Tatsuji Matsuura of the Tokyo University of Science, says the SAR A/D converter is ‘inherently a low-power device because it does not use operational amplifiers’. Op-amps tend to fare badly in highly miniaturised processes because of their need for high gain factors. The intrinsic gain of the transistor drops away as it shrinks and the advanced processes also suffer from voltage reductions.

There are still energy costs to deal with. Hobbs (pictured left) says: “SAR power consumption is directly related to capacitor size. A high linearity requires very small mismatch on the capacitors, which means large devices. But, by introducing calibration techniques, we can correct the mismatch present on small devices digitally. Therefore, we can use small devices, meaning low power, while keeping the high linearity conversion.”

Recent research papers, such as the one presented by the Holst Centre at ISSCC 2015, have focused on other capacitance reductions. This design reduced the figure of merit to 2.4fJ/step on a 65nm process through the use of a bidirectional comparator and attempts to make the capacitors themselves as small as possible. Bidirectional comparisons allow both the charging and discharging phases to be used, almost halving the overall energy of each conversion.

A further change lay in the use of an onchip reference voltage generator that was decoupled from the supply voltage and worked in the subthreshold region. Because the difference between normal and high-threshold transistors within the process was more stable, the design took advantage of that to provide the reference.

The power consumption of the modern SAR will see it pushed further into the domains of sigma-delta and pipelined converters in the directions of resolution and speed, respectively.
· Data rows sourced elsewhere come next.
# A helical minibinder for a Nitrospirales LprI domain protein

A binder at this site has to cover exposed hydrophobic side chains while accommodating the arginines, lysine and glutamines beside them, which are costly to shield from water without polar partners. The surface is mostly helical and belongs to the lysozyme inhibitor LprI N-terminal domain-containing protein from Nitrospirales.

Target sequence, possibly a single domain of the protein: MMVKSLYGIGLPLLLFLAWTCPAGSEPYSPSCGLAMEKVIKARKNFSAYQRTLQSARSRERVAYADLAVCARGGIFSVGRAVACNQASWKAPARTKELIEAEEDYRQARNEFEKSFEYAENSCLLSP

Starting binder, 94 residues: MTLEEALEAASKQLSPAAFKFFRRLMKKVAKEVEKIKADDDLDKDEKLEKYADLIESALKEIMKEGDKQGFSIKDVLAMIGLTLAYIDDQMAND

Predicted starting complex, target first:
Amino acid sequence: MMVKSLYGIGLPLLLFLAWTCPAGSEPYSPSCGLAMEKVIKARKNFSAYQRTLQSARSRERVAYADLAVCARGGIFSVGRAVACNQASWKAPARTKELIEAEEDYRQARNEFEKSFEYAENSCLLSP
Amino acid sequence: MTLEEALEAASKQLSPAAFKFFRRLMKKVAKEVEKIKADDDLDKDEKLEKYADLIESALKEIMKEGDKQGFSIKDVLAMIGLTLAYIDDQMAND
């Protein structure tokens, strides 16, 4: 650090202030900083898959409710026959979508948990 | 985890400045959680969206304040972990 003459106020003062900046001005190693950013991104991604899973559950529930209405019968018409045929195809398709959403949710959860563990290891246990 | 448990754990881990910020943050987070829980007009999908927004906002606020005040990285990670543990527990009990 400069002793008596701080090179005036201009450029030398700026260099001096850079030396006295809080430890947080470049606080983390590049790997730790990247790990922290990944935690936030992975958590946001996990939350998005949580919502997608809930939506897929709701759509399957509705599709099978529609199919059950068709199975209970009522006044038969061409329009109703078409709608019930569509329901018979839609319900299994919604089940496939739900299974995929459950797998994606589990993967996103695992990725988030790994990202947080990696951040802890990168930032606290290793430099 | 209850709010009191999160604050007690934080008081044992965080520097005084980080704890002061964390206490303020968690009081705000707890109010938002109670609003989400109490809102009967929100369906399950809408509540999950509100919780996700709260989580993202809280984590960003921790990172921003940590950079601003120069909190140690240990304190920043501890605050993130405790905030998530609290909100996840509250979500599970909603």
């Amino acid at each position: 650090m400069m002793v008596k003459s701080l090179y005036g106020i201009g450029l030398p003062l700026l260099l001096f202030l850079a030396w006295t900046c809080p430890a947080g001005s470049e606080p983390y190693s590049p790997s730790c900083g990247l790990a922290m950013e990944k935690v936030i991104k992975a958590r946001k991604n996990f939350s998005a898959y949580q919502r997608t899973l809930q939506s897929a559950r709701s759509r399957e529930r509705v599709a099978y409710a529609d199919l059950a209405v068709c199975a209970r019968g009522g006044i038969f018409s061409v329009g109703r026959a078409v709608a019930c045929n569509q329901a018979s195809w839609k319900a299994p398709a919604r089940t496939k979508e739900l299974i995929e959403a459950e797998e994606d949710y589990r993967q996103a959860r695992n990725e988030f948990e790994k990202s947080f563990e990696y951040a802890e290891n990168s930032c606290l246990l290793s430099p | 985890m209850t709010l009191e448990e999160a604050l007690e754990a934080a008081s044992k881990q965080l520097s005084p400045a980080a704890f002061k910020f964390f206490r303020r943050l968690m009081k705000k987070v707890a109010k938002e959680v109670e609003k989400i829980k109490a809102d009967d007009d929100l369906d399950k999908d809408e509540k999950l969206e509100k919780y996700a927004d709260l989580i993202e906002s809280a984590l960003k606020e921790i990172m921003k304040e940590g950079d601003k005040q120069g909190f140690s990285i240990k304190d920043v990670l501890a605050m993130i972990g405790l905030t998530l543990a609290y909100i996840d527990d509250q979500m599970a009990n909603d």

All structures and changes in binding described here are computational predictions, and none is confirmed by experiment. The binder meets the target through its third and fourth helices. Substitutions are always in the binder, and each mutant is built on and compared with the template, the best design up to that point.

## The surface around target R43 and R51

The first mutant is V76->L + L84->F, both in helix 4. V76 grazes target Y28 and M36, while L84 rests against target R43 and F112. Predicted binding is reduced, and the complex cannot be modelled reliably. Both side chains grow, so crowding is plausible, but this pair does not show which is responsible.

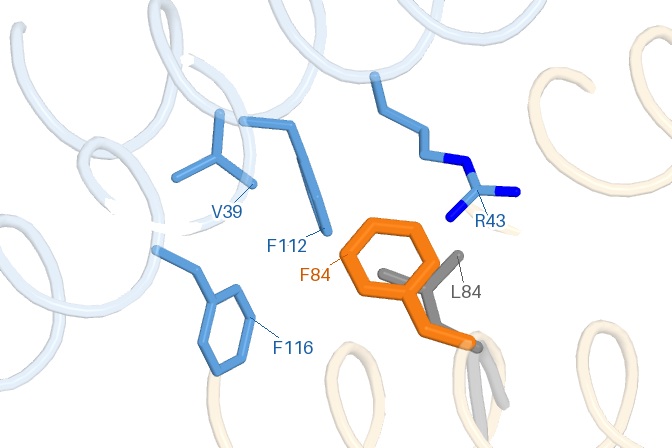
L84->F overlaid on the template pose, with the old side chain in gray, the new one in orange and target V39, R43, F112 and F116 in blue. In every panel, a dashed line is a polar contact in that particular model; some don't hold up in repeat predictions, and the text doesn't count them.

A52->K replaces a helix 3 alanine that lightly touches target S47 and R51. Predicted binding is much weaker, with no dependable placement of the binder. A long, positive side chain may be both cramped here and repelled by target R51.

But the nature of the architecture means it faces limits.

“There is a large body of research ongoing to find solutions to overcome these limits,” Hobbs says. “The trend we see today is not to replace the SAR by something else, but instead to improve the SAR with features or characteristics from other architectures to make it even more flexible and powerful.”

For example, S3 has used hybrids of SAR and pipelined architectures to push sampling rates to 200MHz in commercial circuit designs. The research community has published work on similar hybrids that operate in the gigahertz regime. In general, a pipelined approach coupled with the SAR circuit makes it possible to reduce internal clock speeds. “Achieving higher sampling rates requires time-interleaved cores, which we do as needed,” Hobbs says.

When it comes to higher resolution, SAR is hybridising with the sigma-delta converter. The sigma-delta architecture has always provided scope for trading off resolution against speed through changes to the digital decimation filter that forms the bulk of the converter’s circuitry.

A team from Michigan State University has taken the idea further by building a hybrid architecture that can be tuned to be more like a SAR or a sigma-delta, depending on the required speed and resolution. Where higher speed is more important, the circuit’s SAR characteristics take over.

With power efficiency and implementation cost dominating IoT-focused designs, the SAR looks certain to continue its takeover on a larger scale.